Alice Kenyon had been a nineteen-year-old economics student, part of a group of young women with high prospects, but like most young people, they wanted to enjoy themselves. Billy Privett’s parties had become the talk of the area, with private security paid to keep out the uninvited. The guests were Billy’s friends, plus any hangers-on that Billy picked up during the evening, along with any pretty young woman who wanted to have free booze and drugs.
The rumours quickly became legends, with nude pool parties, orgies in the bedrooms, and drunken stock car races in the back garden. The police were called often in relation to noise; mainly from the cars he raced and crashed in the field he owned at the back. Sheldon once heard about a young female officer who went to the house because of a noise complaint, and when she walked into the pool room, she was the only person wearing clothes. It was only her pepper spray and baton that kept it that way.

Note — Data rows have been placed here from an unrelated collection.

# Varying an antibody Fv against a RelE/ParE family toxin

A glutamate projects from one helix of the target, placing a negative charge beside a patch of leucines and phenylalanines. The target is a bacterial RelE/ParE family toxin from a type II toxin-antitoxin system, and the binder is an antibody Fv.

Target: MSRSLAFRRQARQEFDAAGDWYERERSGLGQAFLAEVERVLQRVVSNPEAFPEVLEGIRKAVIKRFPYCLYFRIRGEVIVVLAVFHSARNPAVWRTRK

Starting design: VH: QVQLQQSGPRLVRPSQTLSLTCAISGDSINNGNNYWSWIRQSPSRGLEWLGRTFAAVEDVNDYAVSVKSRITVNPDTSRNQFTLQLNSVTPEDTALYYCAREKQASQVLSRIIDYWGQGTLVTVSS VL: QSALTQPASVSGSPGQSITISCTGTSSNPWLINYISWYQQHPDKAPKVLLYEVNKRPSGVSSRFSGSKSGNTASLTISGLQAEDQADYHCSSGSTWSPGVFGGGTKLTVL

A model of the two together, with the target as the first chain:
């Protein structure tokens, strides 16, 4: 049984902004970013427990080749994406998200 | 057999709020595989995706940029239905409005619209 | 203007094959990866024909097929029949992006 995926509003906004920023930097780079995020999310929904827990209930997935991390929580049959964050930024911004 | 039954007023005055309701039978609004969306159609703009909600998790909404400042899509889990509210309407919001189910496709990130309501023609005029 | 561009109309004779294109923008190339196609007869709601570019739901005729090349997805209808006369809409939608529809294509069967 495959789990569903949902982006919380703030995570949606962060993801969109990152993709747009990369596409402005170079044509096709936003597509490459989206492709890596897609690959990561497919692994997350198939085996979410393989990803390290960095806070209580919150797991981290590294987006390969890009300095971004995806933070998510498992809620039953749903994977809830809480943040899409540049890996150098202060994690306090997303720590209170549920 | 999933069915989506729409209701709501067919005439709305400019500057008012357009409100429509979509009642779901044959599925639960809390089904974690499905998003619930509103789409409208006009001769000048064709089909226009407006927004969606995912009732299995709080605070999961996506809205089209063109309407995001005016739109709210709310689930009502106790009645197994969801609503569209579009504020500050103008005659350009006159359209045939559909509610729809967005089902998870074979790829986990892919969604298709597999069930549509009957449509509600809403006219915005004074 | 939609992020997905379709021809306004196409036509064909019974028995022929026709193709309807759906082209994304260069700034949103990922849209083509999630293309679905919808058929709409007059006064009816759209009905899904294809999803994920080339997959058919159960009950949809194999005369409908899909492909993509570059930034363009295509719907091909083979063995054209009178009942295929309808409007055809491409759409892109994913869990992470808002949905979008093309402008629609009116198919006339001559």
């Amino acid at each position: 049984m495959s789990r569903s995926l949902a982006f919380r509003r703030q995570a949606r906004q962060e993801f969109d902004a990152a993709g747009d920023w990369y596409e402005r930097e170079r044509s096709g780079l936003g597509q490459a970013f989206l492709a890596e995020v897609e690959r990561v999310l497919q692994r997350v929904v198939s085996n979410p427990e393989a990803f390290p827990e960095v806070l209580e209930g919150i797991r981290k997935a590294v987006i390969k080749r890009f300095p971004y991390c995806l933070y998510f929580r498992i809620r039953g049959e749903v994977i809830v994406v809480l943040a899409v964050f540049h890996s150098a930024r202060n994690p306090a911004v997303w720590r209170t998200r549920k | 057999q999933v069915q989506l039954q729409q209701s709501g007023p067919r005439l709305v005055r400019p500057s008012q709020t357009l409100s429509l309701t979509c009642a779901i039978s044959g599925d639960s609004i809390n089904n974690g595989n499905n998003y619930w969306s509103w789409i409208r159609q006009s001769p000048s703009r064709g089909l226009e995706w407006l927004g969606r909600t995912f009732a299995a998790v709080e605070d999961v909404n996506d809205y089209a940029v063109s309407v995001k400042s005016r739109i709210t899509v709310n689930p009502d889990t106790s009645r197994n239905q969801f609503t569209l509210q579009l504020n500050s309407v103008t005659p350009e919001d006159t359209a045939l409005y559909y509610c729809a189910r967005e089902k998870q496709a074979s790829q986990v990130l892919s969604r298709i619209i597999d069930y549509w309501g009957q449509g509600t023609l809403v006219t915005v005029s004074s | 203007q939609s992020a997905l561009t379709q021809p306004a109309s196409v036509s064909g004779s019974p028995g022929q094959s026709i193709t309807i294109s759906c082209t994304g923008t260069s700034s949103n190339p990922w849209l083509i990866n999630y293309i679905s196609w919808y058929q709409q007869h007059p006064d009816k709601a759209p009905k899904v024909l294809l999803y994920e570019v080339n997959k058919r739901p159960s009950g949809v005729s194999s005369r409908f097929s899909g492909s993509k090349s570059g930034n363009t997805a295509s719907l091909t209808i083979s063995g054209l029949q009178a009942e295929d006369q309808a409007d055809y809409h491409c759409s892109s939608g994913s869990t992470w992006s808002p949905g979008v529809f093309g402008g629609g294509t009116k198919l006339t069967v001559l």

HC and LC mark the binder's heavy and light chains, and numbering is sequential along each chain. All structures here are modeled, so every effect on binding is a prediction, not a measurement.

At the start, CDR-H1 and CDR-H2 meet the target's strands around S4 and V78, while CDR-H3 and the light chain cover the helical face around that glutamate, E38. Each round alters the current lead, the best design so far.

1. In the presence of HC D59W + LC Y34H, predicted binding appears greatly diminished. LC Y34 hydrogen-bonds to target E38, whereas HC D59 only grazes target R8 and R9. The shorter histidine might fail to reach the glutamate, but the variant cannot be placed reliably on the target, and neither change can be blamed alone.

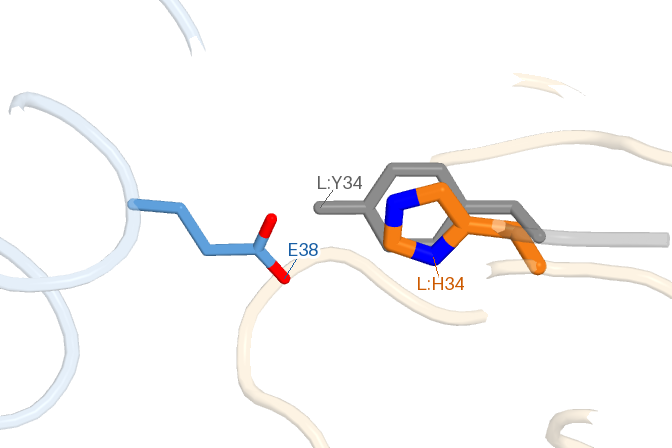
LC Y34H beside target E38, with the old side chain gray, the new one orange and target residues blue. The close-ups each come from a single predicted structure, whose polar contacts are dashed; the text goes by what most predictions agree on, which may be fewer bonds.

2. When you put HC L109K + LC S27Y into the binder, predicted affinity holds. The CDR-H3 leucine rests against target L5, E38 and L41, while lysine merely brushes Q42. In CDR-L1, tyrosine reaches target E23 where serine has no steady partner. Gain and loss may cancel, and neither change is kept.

Then one night changed everything.
Someone had called the police anonymously, said that something had gone wrong at the party. Sheldon went with a young cadet. The house had been insecure; the gate unlocked, the front door open, and when they’d crept through the house, it had been deserted. There had been a clean-up though. The dishwasher had been full of glasses, and if there had been DNA on them to establish who was there, it evaporated with the steam that rushed for the ceiling as Sheldon opened it to check.
And in the pool, there had been Alice, her body just brushing the numbers etched into the tiles.